My cell vibrated a third time. I had a text message. I flipped the phone open.

Hey guy. Anser your

fucking phone. Sincerely

Yefim.

Dre took another hit from his flask. “You’re like a fifteen-year-old girl with that thing.”

“Yeah, well, you’d know all about that.”

My phone rang again. I got off the couch and walked out to the front porch. Amanda was right—from here, you could hear the brook gurgle.

“Hello.”

“Hello, my good guy. What you do with the Hummer?”

“I drove it over to the stadium and left it there.”

“Ha. That’s a good one. Maybe I see Belichick driving it one day in his hoodie.”

In spite of myself, I smiled.

“What’s up, Yefim?”

“Where you at, my friend?”

“Around. Why?”

“I thought maybe we could talk. Maybe we could help each other out here.”

“How’d you get my phone number?”

He laughed, a deep, long belly chuckle. “You know what day it is?”

“It’s Thursday.”

“It is Thursday, yes, my friend. And Friday is a big day.”

“Because you wanted Kenny and Helene to find you something by Friday.”

I could hear the snort through the phone. “Kenny and Helene couldn’t find a chicken in the chicken soup, my man. But you?
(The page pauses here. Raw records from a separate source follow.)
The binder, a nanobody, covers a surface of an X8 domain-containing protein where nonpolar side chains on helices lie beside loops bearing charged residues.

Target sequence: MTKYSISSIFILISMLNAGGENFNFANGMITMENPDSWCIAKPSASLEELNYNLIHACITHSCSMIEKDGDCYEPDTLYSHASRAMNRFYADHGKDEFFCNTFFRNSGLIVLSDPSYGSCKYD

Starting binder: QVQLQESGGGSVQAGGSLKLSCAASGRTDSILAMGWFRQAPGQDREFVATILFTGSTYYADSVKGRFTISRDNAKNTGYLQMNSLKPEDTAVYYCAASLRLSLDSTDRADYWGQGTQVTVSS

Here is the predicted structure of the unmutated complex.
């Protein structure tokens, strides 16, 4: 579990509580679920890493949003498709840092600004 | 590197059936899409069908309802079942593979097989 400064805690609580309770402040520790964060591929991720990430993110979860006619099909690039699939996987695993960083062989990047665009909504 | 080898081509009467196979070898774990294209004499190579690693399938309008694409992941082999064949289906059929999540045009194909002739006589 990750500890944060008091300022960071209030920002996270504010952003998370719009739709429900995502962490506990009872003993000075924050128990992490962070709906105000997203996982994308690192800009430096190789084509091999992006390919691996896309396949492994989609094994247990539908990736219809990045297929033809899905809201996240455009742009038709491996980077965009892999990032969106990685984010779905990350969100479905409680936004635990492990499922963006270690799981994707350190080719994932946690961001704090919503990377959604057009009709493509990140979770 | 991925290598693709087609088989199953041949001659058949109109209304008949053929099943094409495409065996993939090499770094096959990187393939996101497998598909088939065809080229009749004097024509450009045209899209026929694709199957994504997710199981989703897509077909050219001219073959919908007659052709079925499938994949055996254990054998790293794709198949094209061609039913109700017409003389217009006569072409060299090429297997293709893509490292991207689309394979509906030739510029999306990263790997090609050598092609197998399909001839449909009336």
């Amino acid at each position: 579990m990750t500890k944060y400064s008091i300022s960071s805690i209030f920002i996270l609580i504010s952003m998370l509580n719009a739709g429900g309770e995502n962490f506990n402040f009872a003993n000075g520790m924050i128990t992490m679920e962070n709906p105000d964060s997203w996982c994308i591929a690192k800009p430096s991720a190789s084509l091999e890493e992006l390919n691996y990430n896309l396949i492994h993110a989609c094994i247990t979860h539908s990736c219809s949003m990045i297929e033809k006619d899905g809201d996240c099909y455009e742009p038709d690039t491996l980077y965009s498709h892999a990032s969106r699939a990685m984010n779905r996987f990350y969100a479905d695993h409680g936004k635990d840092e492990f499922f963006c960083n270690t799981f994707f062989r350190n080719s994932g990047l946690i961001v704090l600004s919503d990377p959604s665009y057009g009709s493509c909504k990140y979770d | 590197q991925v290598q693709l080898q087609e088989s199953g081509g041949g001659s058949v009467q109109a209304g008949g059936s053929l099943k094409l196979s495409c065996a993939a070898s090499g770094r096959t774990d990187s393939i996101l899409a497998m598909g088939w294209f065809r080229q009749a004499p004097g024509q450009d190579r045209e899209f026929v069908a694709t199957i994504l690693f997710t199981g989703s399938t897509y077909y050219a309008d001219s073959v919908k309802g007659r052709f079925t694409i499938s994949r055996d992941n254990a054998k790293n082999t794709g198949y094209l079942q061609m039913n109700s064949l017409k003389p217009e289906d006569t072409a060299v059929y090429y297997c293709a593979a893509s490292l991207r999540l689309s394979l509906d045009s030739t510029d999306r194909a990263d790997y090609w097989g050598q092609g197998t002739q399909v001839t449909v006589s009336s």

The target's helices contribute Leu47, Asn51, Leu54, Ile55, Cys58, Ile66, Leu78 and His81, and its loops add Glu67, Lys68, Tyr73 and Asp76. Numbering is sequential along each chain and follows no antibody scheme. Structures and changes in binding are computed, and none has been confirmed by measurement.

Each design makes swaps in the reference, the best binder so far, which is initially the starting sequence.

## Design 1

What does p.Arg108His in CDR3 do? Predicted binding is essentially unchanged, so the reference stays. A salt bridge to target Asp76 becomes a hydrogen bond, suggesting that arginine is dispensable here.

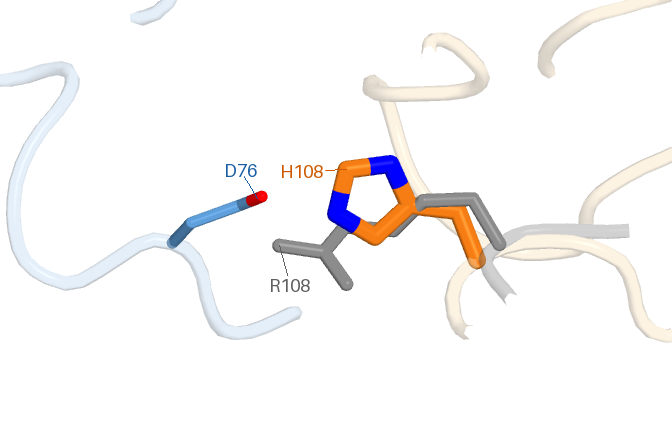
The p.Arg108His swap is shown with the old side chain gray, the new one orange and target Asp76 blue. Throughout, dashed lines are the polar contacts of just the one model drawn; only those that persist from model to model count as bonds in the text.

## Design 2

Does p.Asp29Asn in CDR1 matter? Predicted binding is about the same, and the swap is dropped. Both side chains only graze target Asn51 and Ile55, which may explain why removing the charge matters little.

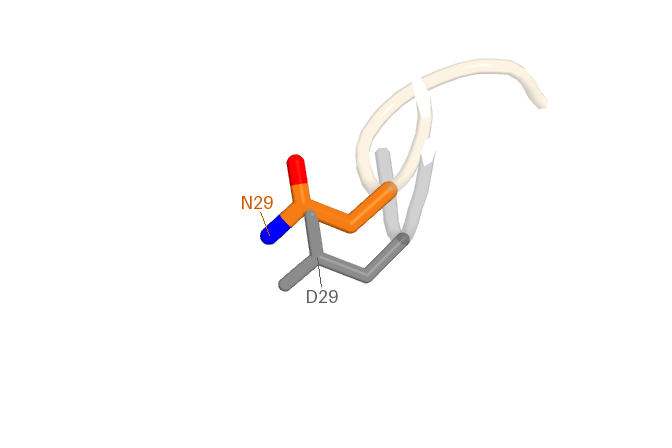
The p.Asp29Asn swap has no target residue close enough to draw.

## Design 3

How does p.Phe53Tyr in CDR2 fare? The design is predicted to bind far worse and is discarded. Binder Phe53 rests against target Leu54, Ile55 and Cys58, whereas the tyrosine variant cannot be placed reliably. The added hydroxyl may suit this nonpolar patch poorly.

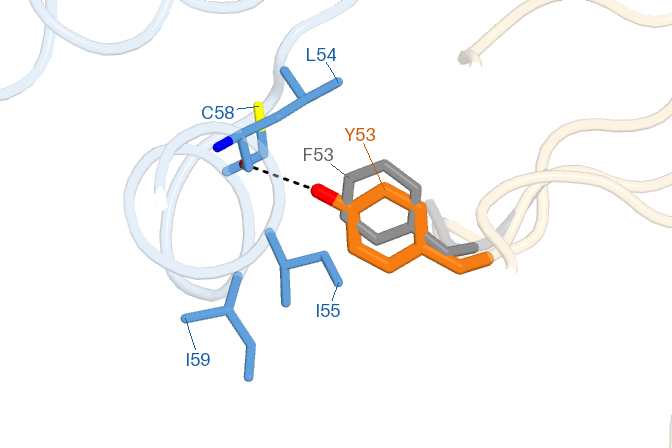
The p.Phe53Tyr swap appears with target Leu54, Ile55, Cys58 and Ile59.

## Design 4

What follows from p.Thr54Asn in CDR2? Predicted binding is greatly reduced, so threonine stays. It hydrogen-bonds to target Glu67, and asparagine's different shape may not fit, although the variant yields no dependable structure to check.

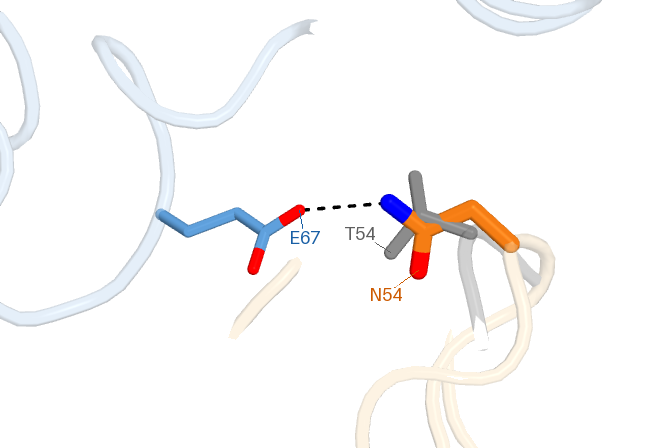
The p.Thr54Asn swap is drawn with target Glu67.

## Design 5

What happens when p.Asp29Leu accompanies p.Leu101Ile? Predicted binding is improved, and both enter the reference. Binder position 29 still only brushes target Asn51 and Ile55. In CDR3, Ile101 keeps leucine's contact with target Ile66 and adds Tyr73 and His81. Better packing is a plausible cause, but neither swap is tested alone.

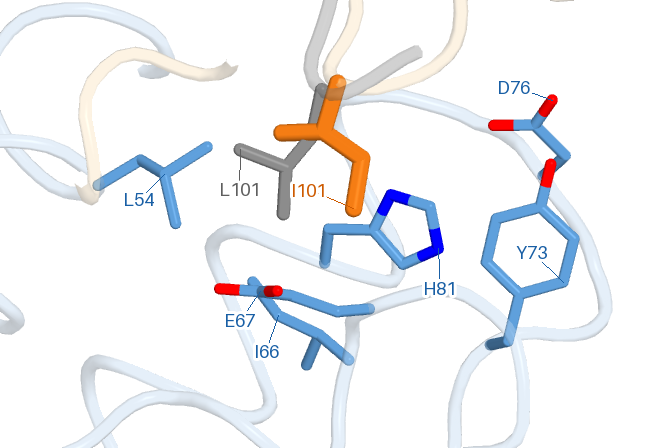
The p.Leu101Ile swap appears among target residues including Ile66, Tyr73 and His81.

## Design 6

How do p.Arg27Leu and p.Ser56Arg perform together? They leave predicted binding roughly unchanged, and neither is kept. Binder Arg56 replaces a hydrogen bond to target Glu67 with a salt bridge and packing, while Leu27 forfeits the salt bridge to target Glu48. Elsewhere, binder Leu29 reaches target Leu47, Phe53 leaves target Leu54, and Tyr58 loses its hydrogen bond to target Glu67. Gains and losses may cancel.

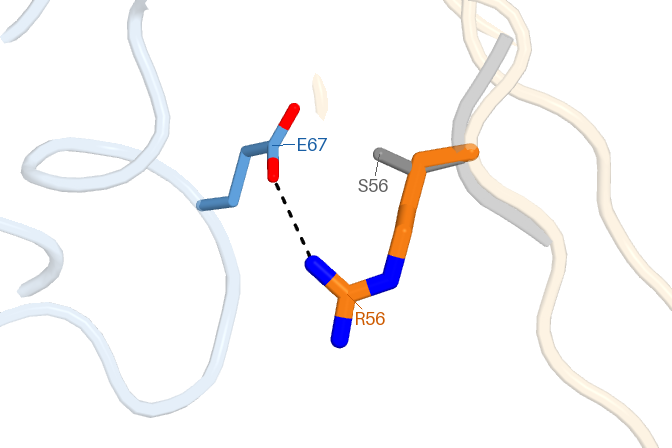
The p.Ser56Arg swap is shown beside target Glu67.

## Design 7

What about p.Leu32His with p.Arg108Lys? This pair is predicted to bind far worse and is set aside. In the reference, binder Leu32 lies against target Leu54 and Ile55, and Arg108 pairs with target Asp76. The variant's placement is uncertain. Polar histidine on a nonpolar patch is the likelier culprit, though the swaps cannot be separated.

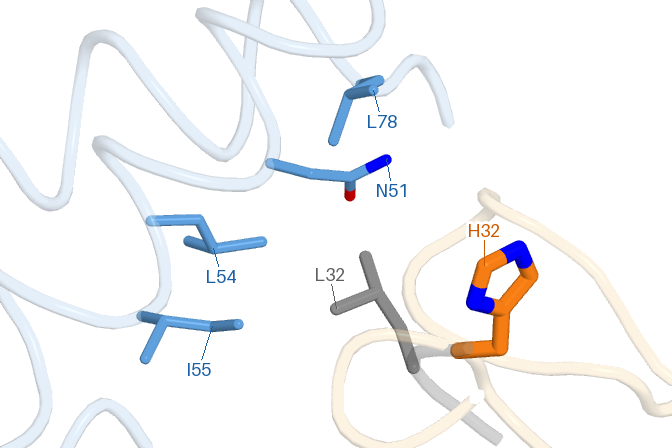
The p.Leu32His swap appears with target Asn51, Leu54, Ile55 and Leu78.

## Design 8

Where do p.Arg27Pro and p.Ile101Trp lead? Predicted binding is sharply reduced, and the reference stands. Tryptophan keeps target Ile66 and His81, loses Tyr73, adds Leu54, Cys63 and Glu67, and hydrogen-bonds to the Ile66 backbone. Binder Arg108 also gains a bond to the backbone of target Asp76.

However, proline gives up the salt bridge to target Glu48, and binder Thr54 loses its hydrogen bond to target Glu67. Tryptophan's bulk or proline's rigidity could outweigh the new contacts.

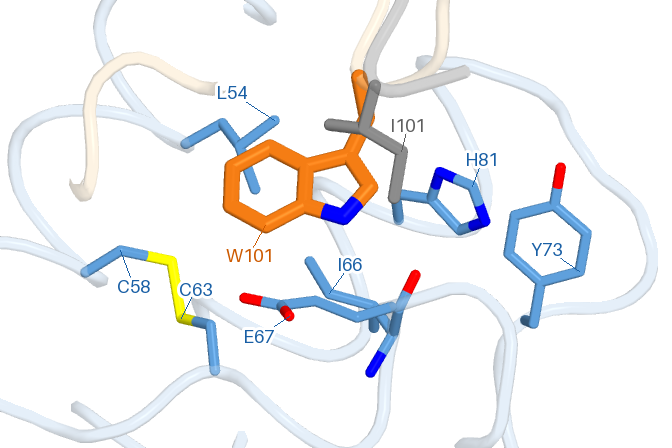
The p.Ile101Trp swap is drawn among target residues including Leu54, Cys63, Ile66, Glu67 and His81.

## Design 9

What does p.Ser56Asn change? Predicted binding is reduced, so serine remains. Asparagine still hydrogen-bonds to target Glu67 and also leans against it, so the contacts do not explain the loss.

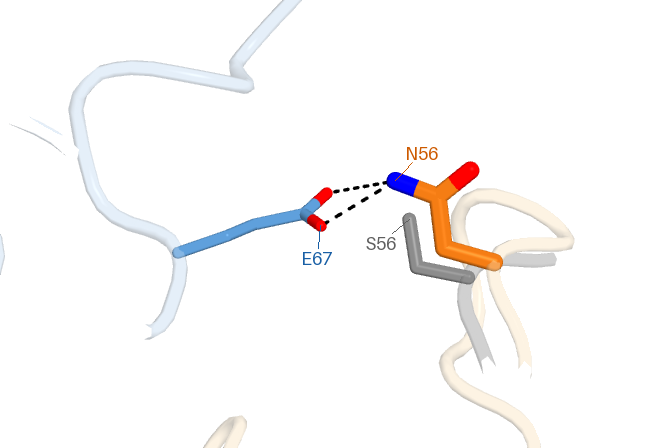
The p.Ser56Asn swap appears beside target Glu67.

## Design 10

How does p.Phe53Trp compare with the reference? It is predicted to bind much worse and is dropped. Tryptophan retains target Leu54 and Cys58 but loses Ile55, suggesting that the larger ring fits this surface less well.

I look in your eyes after I shoot that faggot car and I see you’re afraid—you’d be one icy fucker if you weren’t—but I also see you’re curious. You sitting there thinking, If this crazy Mordovian don’t pull this trigger, I’ve got to know why he points it at me in the first place. I see that in your eyes, man. I see it. You a type.”

“Yeah, what type?”

“The type keep coming. What’s that saying about size of the dog?”

“It’s not the size of the dog in the fight, it’s—”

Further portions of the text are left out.